▸ MATERIAL TO PROCESS:
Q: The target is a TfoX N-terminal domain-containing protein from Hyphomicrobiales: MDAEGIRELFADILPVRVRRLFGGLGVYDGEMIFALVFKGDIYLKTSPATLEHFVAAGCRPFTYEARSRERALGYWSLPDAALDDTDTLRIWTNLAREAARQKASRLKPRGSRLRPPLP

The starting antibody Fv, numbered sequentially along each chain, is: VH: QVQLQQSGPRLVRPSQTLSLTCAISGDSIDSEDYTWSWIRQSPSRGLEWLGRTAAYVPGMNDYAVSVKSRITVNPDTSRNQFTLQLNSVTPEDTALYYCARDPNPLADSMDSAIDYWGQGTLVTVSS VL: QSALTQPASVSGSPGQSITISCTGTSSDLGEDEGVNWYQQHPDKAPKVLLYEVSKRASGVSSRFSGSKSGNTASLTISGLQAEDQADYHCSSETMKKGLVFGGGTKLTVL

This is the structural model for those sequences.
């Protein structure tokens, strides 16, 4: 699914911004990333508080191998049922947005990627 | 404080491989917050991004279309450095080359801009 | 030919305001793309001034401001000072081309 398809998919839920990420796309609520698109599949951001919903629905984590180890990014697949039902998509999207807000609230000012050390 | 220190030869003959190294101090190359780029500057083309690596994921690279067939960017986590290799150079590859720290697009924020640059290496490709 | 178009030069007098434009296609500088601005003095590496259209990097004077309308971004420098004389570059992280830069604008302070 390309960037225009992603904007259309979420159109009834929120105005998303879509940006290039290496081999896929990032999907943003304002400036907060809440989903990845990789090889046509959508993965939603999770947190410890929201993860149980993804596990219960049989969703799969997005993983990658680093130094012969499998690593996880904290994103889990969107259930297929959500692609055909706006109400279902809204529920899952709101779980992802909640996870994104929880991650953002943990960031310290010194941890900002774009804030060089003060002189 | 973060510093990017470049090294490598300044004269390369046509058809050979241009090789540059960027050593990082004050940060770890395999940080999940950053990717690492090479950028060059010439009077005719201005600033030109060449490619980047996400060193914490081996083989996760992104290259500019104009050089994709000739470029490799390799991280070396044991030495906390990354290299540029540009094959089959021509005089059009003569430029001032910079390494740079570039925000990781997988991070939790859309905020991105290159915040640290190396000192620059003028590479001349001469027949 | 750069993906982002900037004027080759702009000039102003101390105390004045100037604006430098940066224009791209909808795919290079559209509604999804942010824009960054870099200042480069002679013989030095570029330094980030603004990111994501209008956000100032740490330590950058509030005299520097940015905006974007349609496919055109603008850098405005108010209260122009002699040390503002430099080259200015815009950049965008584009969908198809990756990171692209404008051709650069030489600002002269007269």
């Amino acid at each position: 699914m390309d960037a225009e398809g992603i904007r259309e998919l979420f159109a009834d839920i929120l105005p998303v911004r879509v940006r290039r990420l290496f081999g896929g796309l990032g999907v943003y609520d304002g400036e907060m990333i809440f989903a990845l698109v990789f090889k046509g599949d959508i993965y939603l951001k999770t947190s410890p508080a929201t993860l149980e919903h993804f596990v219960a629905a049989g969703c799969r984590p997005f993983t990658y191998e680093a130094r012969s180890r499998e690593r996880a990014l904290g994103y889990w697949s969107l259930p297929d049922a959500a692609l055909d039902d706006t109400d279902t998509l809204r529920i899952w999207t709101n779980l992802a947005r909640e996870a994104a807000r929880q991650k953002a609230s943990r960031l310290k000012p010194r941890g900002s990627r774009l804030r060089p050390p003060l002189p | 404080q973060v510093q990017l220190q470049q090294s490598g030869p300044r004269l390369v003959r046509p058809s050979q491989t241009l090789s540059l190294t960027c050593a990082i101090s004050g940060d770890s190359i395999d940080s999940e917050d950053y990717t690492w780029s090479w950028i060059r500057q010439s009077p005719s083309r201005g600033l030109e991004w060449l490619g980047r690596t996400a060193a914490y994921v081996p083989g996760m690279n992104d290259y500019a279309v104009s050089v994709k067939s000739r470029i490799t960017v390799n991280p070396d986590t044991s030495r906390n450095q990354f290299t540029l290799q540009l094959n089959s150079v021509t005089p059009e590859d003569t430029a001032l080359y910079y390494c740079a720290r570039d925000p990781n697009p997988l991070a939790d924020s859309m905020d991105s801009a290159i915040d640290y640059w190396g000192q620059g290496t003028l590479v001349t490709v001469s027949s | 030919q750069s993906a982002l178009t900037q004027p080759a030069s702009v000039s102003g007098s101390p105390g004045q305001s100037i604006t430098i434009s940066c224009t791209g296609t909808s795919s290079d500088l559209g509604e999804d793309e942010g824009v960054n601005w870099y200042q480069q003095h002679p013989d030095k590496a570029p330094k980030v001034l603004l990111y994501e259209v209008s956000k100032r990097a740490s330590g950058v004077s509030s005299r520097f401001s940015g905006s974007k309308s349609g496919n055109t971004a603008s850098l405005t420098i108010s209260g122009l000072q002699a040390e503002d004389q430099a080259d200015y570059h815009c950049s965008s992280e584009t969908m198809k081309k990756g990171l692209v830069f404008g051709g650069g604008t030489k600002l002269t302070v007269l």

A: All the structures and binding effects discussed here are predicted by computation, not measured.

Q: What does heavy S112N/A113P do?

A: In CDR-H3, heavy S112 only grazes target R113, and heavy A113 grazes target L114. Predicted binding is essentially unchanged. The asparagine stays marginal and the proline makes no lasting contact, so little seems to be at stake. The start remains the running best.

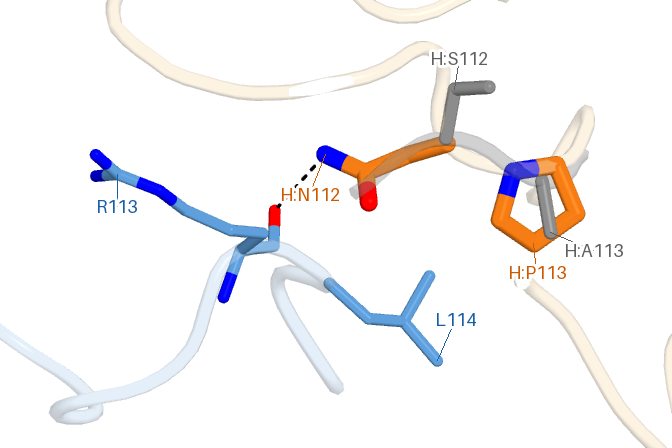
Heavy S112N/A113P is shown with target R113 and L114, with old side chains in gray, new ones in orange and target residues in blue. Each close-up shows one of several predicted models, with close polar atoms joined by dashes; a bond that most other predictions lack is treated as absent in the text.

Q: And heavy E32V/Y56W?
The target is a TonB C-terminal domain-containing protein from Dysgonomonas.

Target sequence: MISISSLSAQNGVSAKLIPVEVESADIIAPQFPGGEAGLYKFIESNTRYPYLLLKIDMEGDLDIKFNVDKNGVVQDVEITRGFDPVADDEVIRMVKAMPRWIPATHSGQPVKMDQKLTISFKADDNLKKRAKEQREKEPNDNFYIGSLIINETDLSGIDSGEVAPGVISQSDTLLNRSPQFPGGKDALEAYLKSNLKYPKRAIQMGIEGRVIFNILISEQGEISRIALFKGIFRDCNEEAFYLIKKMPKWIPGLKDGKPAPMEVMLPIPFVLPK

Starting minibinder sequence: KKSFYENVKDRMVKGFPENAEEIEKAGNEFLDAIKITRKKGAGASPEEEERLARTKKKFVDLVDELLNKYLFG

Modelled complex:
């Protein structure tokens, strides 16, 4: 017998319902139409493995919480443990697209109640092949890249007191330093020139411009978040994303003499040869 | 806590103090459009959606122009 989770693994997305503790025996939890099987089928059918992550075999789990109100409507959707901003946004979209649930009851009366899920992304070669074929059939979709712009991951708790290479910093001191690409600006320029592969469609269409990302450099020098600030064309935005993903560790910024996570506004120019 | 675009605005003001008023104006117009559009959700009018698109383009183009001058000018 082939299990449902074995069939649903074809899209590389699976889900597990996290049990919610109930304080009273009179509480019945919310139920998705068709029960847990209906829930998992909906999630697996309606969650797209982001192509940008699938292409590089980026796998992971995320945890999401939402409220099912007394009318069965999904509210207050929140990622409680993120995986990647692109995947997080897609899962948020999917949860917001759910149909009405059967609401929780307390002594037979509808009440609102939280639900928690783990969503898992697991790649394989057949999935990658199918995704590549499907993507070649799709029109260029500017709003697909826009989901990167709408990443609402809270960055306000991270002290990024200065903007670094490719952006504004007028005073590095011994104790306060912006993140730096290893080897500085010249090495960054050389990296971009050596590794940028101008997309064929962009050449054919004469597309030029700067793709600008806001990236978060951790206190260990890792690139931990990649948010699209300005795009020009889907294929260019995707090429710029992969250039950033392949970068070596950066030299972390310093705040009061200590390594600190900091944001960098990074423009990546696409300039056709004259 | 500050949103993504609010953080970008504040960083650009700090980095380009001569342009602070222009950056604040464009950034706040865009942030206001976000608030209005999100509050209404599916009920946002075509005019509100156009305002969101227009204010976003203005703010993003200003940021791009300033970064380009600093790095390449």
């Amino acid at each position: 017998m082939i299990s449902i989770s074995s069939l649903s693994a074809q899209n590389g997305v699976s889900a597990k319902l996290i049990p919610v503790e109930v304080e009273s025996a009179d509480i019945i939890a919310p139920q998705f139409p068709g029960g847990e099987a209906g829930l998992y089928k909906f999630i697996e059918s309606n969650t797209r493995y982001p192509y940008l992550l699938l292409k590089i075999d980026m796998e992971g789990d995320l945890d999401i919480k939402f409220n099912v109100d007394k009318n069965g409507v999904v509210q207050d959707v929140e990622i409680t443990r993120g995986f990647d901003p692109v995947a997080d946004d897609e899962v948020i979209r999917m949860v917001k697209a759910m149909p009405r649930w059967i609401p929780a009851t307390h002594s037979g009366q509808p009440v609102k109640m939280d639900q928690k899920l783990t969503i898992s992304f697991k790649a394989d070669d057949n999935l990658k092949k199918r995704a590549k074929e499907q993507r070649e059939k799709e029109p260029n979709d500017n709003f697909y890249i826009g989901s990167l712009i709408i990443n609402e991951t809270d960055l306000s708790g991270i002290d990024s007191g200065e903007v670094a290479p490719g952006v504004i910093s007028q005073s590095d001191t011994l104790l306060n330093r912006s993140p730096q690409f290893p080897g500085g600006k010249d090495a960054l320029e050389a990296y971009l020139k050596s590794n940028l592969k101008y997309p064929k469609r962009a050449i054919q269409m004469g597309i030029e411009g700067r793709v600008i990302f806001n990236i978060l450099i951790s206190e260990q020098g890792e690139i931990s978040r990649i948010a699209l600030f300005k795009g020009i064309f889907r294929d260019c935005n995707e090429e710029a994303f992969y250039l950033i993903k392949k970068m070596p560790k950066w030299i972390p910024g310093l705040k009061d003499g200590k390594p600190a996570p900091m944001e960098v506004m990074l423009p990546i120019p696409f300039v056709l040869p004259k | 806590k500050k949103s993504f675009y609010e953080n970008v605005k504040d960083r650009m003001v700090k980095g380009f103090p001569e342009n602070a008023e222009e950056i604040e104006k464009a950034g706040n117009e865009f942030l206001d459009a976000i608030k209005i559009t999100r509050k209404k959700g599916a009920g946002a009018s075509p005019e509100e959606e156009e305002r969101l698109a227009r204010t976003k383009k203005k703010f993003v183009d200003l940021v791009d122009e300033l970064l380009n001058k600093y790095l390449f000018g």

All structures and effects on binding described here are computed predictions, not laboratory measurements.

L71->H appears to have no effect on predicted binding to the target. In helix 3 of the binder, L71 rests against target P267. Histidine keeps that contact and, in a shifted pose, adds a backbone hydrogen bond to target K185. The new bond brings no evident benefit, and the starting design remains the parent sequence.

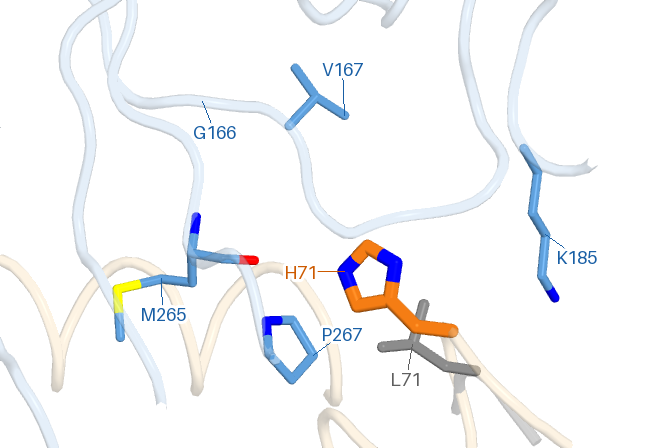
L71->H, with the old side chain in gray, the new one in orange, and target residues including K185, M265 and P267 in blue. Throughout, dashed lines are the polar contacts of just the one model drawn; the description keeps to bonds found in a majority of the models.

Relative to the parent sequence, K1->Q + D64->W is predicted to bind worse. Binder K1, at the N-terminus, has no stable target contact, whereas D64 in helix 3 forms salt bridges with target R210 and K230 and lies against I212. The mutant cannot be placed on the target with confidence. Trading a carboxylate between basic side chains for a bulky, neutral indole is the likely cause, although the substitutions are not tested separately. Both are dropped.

▸ WORK TO COMPLETE: Reproduce each line of the records in which "domain" appears.

▸ ANSWER TO THIS PROBLEM:
Q: The target is a TfoX N-terminal domain-containing protein from Hyphomicrobiales: MDAEGIRELFADILPVRVRRLFGGLGVYDGEMIFALVFKGDIYLKTSPATLEHFVAAGCRPFTYEARSRERALGYWSLPDAALDDTDTLRIWTNLAREAARQKASRLKPRGSRLRPPLP
The target is a TonB C-terminal domain-containing protein from Dysgonomonas.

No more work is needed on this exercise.